The name comes from the turning basin of the Carondelet Canal formerly located on the street, where it now turns on to Orleans by the Municipal Auditorium.

In the late 19th century and early 20th century railroad tracks paralleled the Canal and then turned on to Basin Street, running up the "neutral ground" (as street medians are called locally) to one of the city's main railroad depots on Canal Street.

At one time one of the finest residential streets in the city, it became a red light district around 1870. From 1897 through World War I, the back side of Basin Street was the front of the Storyville red light district, with a line of high end saloons and mansions devoted to music.

After Storyville's closure, Basin Street was temporarily renamed North Saratoga. The majority of Storyville was demolished and replaced with the Iberville Projects.

Basin Street formerly continued on the other side of Canal Street to Common Street, today known as Elk Place, which after two blocks becomes Loyola Avenue on the upper side of Common Street. The equivalent street paralleling Rampart one block back on the other side of Louis Armstrong Park in the Treme neighborhood is Saint Claude.

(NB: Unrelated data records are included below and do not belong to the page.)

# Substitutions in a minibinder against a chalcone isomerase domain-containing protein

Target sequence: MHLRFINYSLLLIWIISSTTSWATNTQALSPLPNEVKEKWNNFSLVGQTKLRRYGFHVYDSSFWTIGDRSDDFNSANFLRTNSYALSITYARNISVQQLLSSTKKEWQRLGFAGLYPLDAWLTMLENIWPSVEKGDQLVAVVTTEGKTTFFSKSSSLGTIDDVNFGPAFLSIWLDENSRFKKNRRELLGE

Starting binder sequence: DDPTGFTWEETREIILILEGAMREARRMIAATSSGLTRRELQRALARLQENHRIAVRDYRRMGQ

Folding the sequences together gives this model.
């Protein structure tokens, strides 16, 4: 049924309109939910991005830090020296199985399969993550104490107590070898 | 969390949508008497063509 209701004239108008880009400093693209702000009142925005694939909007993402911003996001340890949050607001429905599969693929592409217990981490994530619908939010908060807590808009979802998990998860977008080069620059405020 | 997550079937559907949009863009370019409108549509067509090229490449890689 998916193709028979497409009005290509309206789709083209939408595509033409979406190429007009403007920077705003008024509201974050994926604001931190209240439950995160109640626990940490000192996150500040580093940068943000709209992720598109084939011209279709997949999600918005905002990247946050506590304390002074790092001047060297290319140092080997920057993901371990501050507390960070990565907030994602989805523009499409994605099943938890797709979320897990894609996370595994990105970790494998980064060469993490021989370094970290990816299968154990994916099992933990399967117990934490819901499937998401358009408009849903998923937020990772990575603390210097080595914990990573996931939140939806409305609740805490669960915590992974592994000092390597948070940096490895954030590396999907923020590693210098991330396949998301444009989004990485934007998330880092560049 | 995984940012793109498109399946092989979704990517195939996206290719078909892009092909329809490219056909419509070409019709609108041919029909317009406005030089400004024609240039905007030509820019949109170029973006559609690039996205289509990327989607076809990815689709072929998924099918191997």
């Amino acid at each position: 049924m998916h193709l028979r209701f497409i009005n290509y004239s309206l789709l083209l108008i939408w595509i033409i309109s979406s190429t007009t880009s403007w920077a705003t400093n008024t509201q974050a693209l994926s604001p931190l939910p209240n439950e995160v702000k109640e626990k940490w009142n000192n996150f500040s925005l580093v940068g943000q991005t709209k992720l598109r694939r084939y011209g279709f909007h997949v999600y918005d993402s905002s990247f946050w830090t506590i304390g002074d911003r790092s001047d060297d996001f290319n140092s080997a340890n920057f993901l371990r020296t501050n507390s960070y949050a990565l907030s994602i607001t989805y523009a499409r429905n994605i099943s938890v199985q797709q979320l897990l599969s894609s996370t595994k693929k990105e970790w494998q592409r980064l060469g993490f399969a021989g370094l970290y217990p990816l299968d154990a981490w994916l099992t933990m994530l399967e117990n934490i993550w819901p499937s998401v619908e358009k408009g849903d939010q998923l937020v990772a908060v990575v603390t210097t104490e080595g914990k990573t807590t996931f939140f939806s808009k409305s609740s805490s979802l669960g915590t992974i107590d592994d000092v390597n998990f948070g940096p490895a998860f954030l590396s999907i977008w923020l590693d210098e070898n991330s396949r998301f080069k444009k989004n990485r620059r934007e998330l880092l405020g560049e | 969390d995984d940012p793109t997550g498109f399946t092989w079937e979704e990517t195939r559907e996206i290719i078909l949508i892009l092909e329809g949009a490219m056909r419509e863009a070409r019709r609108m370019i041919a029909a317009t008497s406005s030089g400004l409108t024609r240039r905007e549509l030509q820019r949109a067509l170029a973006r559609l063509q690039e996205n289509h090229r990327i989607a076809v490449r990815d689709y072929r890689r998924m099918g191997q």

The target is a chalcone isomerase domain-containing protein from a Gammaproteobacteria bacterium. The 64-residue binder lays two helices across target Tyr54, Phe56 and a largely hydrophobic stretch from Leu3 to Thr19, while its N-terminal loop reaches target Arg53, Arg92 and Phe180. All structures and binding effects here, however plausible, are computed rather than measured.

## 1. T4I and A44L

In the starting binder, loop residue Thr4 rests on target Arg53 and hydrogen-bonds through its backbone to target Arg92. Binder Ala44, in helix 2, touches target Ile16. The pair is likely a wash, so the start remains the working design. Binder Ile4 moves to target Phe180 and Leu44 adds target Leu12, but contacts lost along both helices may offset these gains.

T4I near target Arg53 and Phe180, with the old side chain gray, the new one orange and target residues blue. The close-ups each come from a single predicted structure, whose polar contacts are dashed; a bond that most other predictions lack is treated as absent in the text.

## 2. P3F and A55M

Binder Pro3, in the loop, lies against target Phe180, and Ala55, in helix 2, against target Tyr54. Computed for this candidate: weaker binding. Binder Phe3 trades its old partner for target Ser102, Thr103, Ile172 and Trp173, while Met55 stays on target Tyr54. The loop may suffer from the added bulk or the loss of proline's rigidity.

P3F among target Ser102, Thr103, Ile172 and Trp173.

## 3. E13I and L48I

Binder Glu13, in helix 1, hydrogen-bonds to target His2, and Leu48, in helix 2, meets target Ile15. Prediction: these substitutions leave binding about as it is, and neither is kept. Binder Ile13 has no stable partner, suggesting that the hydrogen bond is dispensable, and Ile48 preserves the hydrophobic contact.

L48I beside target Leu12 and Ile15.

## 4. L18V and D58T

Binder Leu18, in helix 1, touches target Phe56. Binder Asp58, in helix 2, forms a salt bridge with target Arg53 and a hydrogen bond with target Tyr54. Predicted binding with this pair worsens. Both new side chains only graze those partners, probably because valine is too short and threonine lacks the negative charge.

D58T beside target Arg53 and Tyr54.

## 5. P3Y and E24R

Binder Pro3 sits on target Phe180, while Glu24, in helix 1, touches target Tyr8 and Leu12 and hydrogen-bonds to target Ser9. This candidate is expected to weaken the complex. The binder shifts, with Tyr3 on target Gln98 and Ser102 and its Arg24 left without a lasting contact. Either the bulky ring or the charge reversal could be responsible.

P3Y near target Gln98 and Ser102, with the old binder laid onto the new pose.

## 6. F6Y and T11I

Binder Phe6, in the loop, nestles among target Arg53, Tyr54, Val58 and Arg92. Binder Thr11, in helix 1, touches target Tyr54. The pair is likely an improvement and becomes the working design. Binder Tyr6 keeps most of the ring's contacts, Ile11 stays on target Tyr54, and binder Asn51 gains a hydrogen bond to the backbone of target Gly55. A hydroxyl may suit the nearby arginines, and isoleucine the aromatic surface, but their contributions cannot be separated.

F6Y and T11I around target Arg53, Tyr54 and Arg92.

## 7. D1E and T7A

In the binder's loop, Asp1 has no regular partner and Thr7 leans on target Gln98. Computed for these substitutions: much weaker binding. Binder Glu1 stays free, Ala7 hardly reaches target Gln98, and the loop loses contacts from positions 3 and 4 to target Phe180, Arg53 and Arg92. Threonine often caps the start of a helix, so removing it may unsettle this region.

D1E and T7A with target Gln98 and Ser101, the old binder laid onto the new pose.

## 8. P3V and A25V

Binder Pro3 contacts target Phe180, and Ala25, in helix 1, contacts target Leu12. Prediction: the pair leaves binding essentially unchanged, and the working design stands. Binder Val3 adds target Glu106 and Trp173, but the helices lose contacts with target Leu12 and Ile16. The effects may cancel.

There is a series of monuments on the neutral ground of Basin Street, including statues of Simón Bolívar, Benito Juárez, and Francisco Morazán, and a metal sign commemorating Storyville.

==In popular music==
Basin Street was commemorated in the song "Basin Street Blues" published by Spencer Williams in 1926. There have been many recordings of this jazz standard including:
- Recordings by Louis Armstrong (both in 1928, as a solo artist and along with His Hot Five in 1938, vocal, #20)
- The Charleston Chasers (under the direction of Benny Goodman, 1931, Jack Teagarden, vocal, #14)
- Benny Goodman and His Orchestra (1934, #14)
- Bing Crosby and Connee Boswell (1937, vocal, #12)
- Ella Fitzgerald as a solo artist along Sly Oliver & His Orchestra (1947, #16)
- Miles Davis in 1963

Basin Street is also mentioned in the song “Christmas in New Orleans” by Louis Armstrong.